FBI officials declined to comment to The Intercept about their legal strategy.
In their frequent public arguments against unbreakable encryption, FBI officials have been arguing that public safety takes precedence over personal privacy.
But if this case gets dropped, the “defendant walks because the government has decided that its secrecy trumps someone else’s becoming a victim of Crime Everyone Hates,” Scott Greenfield, a criminal defense lawyer, wrote in his blog Simple Justice.
“The FBI would rather let a criminal go free than actually follow a court order designed to ensure a fair defense” even though revealing the bug “would almost certainly not help the defense,” tweeted Nicholas Weaver, a computer security researcher at the International Computer Science Institute in Berkeley, California.

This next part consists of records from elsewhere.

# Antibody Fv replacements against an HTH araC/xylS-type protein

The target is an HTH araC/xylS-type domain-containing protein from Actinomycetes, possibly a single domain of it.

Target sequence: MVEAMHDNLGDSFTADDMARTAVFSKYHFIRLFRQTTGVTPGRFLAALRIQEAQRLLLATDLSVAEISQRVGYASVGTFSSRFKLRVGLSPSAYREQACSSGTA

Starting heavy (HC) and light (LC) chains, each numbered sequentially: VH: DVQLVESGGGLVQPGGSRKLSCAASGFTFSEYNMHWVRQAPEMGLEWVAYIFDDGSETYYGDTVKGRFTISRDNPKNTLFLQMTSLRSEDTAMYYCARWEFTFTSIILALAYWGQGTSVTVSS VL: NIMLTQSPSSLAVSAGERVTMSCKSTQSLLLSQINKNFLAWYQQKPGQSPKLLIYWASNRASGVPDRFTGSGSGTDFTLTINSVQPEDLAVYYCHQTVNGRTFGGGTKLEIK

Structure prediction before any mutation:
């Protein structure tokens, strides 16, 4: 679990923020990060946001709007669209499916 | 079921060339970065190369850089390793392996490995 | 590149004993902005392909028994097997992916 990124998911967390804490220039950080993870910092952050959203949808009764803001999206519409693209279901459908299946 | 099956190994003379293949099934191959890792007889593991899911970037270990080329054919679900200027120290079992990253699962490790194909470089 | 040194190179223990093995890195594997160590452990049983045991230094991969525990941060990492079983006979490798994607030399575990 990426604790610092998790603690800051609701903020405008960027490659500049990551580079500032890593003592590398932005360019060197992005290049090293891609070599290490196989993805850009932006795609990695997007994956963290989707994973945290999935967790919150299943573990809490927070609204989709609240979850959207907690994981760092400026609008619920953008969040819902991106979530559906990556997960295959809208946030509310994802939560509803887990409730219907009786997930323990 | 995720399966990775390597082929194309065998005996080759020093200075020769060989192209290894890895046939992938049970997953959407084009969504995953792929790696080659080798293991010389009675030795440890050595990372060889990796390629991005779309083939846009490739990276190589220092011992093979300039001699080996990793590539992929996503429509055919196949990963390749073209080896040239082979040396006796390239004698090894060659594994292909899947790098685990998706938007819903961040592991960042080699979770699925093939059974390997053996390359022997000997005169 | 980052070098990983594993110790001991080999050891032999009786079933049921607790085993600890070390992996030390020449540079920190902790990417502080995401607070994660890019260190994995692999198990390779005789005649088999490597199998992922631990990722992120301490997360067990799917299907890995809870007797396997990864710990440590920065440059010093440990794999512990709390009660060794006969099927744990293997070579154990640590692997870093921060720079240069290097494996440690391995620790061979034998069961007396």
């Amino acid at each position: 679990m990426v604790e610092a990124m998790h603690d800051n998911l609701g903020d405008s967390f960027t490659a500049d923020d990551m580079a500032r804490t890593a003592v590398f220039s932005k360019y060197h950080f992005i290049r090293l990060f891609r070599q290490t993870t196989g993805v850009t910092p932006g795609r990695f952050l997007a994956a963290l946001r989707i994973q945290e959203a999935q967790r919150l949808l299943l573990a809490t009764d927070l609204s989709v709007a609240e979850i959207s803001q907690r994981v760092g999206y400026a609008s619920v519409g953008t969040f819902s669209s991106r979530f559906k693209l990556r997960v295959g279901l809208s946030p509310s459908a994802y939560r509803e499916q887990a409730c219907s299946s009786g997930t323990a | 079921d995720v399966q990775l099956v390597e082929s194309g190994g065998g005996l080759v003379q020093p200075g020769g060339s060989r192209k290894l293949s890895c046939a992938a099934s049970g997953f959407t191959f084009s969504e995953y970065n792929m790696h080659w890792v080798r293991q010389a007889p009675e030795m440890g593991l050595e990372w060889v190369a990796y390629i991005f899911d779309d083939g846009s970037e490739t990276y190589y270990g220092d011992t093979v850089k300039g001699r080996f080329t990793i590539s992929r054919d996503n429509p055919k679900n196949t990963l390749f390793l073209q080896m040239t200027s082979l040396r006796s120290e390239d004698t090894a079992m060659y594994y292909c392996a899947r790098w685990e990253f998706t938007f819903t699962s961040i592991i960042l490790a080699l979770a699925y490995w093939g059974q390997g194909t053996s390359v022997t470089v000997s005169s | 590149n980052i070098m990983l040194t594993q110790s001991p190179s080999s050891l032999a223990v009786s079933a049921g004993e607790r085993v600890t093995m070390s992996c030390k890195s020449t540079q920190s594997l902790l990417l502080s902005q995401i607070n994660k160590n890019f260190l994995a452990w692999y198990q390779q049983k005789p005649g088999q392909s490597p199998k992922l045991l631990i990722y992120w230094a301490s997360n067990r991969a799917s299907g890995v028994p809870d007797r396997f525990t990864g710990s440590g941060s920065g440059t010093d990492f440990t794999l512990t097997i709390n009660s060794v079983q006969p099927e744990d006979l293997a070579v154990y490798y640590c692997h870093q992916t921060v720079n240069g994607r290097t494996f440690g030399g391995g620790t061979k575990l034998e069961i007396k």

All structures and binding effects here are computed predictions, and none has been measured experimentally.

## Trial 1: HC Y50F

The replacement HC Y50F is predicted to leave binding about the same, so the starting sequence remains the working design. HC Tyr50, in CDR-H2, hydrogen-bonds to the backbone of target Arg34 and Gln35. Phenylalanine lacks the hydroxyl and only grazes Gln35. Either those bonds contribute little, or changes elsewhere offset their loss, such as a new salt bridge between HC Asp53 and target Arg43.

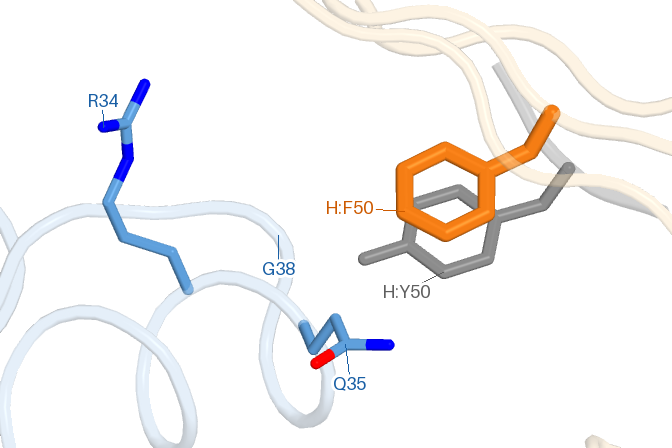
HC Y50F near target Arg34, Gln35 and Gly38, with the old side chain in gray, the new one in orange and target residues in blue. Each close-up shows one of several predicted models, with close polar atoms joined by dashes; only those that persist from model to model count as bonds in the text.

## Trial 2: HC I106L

And this isn’t the first time FBI has expressed “its preference for secrecy over public safety,” tweeted Amie Stepanovich, U.S. policy manager for digital rights group Access Now.
Indeed, the FBI’s insistence on keeping certain surveillance tools secret – particularly the Stingray, or IMSI catcher, which imitates a cellphone tower to secretly grab up data about nearby phones – is letting criminals go free.
In Baltimore, 2,000 convictions may be overturned because of evidence that the police and the FBI purposefully withheld and then lied about the capabilities of the technology.
And last week, a city judge in Baltimore reluctantly tossed out key murder evidence gathered with the use of a cell site simulator because the police, who had been concealing use of the device as part of a nondisclosure agreement with the FBI, used it without getting a search warrant. She called it an “unconstitutional search.”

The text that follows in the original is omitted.